Trying to access internet from private subnet?

If you have a compute in a private subnet and want to access internet without giving it a public IP, consider using a NAT instance such as fck-nat or alternat. These are much more affordable compared to using a NAT Gateway due to minimal hourly fees (EC2 is much cheaper) and their lack of egress cost.

Bastion Host/Jumpbox

  • A host (e.g. EC2 instance) used to access private VPC resources (private EC2 instances).
  • Usually accept limited IP addresses.
  • Better alternatives exist now.
  • For better security, only allow access to the bastion host through web console (Session Manager) or VPN (and the VPN shouldn’t allow SSH access from all IPs).

NACL

NACL: Network Access Control Lists

  • NACL is a firewall that can be assigned to a subnet. Traffic between resources within a subnet is not affected.
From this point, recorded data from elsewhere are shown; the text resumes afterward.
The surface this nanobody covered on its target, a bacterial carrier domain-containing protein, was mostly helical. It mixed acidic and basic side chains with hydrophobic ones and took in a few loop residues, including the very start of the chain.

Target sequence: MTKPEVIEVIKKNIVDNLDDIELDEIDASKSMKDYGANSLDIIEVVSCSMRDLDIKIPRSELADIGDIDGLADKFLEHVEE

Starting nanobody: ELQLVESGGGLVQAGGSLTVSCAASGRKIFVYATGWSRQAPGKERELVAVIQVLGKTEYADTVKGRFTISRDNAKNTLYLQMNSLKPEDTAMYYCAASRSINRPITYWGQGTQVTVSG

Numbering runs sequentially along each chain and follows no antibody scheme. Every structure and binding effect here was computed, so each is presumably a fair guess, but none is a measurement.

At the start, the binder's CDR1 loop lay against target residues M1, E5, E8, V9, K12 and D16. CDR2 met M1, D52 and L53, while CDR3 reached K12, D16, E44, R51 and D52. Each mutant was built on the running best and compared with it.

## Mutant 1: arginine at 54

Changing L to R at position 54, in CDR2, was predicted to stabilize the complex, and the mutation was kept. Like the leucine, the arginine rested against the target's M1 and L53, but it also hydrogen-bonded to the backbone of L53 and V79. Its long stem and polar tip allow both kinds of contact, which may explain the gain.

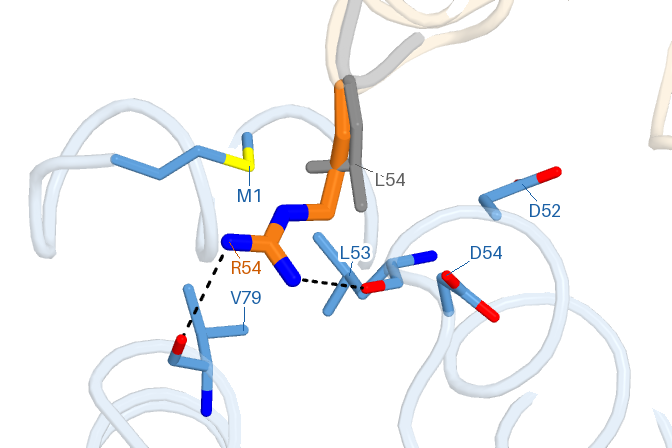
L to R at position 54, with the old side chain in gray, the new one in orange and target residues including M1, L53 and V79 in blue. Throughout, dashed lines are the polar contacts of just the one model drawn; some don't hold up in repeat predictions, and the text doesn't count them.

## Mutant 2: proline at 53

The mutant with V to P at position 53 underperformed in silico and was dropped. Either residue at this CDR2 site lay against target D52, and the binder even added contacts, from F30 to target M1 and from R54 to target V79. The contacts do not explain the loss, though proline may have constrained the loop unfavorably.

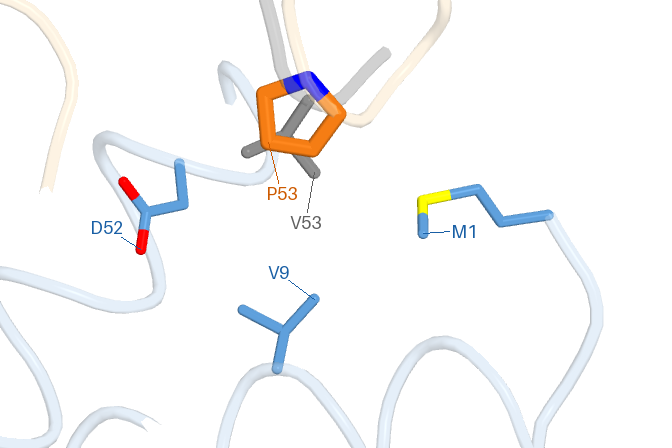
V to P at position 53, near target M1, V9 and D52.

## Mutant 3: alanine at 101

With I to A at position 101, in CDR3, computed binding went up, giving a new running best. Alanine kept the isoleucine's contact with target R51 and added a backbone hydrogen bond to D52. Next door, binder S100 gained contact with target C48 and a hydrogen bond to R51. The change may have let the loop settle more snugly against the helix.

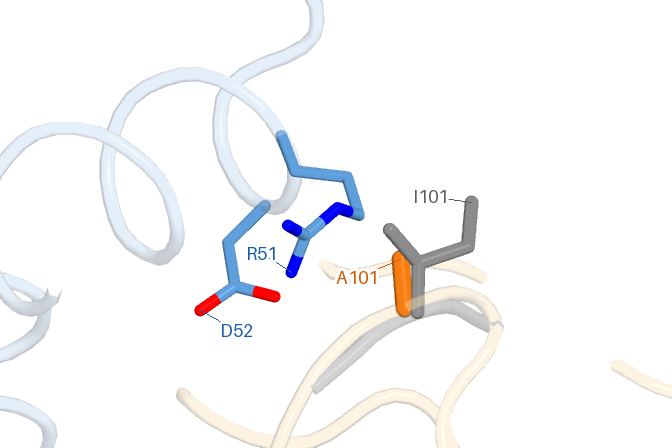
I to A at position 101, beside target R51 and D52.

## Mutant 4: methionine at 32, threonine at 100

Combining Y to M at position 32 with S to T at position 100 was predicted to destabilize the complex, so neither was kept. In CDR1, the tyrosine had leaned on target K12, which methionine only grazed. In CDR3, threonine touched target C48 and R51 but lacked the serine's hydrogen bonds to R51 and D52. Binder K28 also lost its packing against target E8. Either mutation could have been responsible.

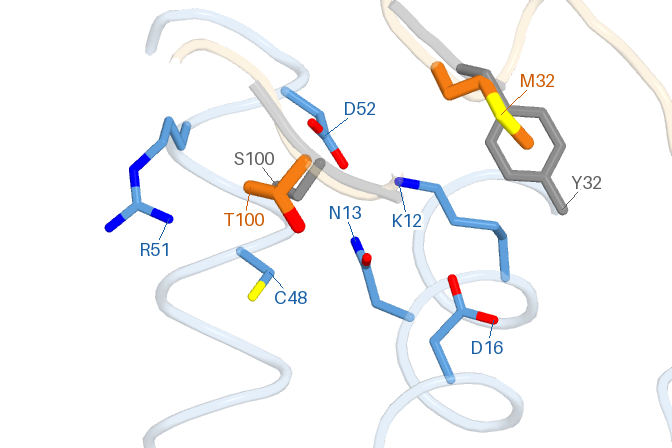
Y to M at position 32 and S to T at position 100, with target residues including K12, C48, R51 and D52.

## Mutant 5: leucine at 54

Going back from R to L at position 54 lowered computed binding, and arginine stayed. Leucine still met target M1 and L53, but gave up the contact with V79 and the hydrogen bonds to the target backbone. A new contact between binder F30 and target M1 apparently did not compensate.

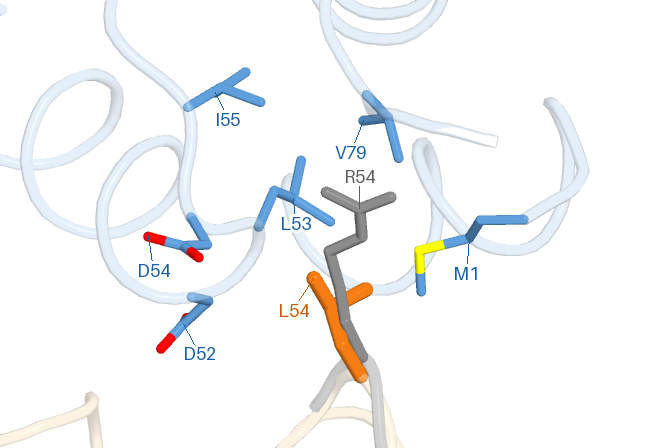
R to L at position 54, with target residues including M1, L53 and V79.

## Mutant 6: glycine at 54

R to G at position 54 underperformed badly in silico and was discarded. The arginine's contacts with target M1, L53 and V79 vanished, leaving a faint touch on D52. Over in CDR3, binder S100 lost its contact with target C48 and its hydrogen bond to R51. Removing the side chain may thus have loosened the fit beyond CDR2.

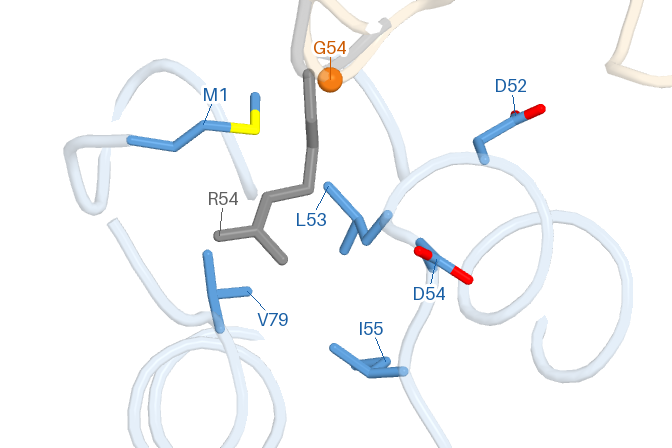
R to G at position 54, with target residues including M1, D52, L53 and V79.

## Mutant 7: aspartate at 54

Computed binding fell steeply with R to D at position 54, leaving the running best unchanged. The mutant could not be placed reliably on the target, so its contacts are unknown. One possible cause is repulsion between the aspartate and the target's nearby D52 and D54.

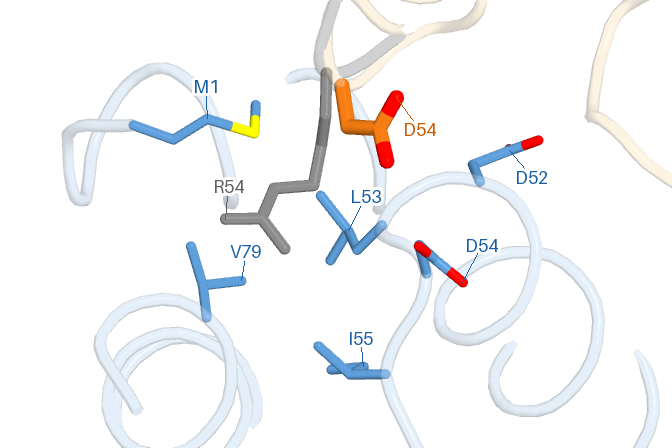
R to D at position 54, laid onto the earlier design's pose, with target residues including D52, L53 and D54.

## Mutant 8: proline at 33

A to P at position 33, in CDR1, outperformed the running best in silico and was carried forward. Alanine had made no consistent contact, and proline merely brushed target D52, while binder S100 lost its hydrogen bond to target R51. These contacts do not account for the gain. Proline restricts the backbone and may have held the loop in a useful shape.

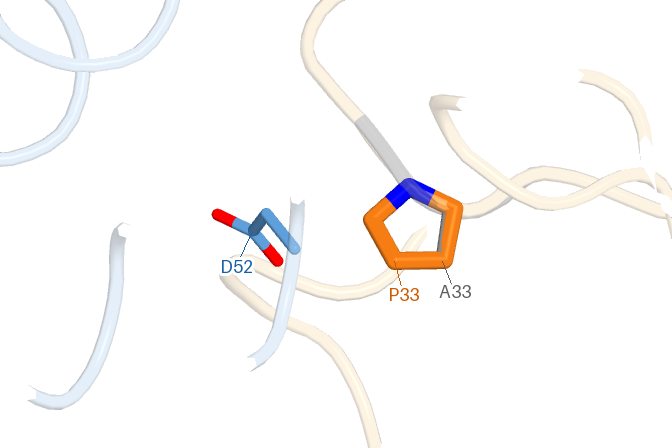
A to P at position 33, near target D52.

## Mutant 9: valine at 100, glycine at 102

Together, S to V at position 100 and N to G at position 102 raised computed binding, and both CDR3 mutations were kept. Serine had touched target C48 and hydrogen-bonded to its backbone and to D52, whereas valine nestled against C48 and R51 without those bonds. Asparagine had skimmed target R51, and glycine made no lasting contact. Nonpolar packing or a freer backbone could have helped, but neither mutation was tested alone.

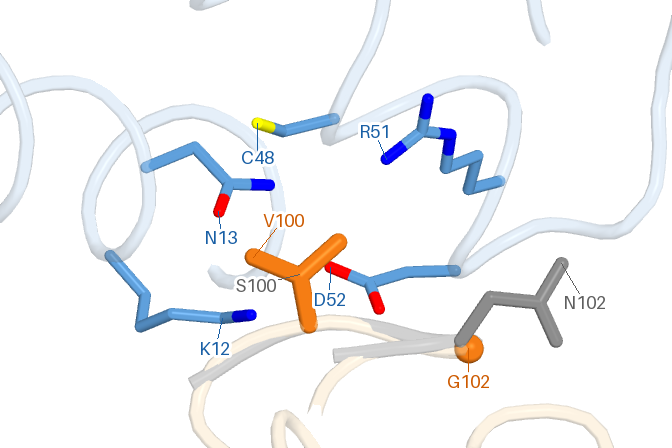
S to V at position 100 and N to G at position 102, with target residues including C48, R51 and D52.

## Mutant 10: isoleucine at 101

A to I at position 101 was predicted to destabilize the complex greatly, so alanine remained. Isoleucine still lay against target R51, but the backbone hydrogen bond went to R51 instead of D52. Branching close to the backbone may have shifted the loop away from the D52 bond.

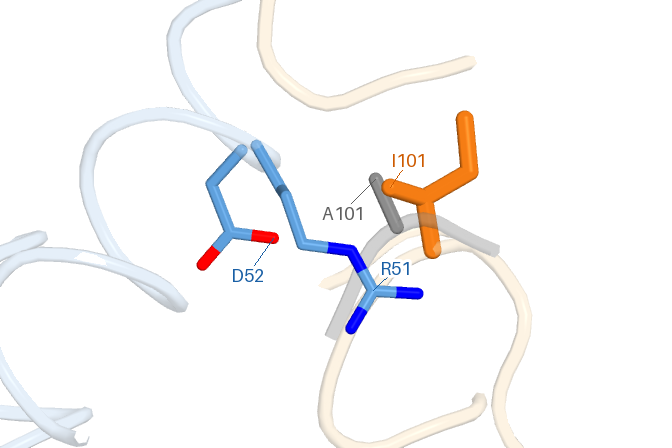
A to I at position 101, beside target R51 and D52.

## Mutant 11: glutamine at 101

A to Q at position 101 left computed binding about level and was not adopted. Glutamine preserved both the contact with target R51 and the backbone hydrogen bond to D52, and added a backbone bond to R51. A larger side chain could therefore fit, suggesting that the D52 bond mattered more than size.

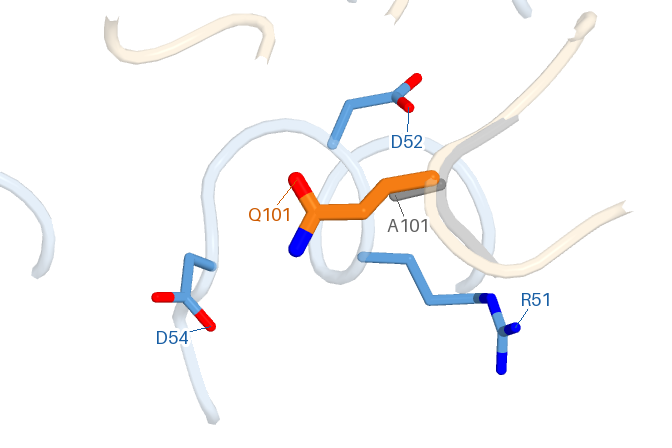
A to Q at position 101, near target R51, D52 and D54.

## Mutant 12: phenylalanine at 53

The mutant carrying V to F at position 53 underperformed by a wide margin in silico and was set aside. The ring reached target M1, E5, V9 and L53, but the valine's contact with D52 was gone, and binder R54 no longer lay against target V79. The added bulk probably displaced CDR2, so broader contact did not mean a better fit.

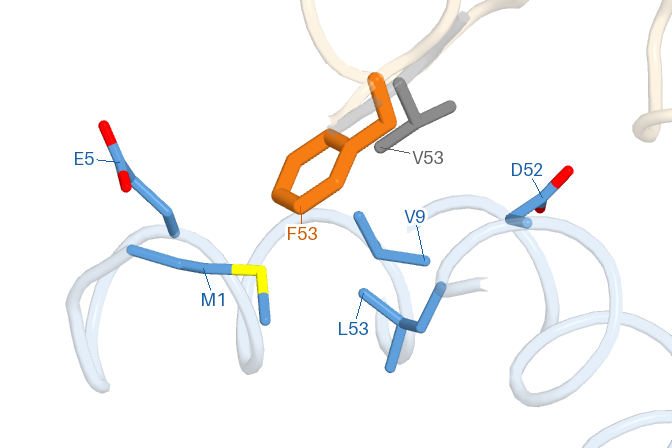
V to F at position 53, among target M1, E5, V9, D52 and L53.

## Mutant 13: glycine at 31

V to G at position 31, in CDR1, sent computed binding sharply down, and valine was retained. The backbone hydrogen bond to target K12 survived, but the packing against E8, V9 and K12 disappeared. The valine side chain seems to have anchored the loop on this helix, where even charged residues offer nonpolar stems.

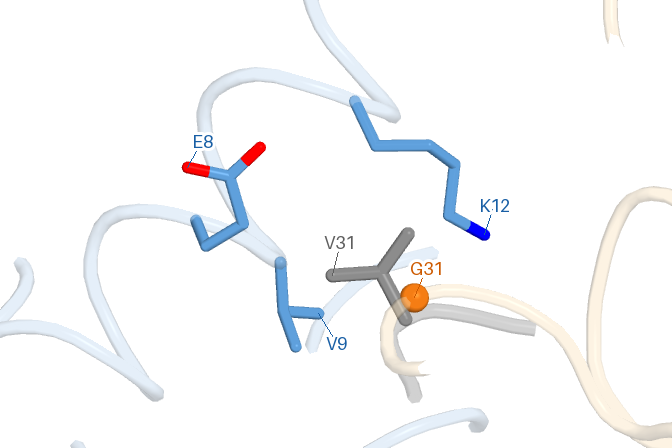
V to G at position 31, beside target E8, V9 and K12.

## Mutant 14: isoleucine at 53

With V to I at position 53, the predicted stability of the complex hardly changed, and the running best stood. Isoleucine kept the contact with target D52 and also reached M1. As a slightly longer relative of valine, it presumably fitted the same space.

Each subnet can only have one NACL, though a NACL can be assigned to multiple subnets.
  • NACL have 2 rulesets: inbound & outbound (not necessarily request and response!)
  • NACLs are stateless firewalls.
  • A rule can be explicit allow or explicit deny. .
  • Each rule has a rule number (inbound rules can have the same rule numbers as outbound rules; they don’t need to be unique across rulesets). Rules are evaluated in order of lowest rule number, and AWS applies the first rule that match the traffic. A wildcard rule number can be specified to default deny or allow all traffic that doesn’t match a rule.
  • Since it’s stateless, we need to allow all ephemeral ports for outbound traffic.
  • When an instance in subnet A talks with an instance in subnet B, we need to create four rules (two for A, two for B): A out (A sends request from ephemeral port), B in (B listens for request on a well-known port), B out (B sends response from ephemeral port), A in (A receives response from ephemeral port).
  • NACLs can be overkill. For most use cases, use security groups.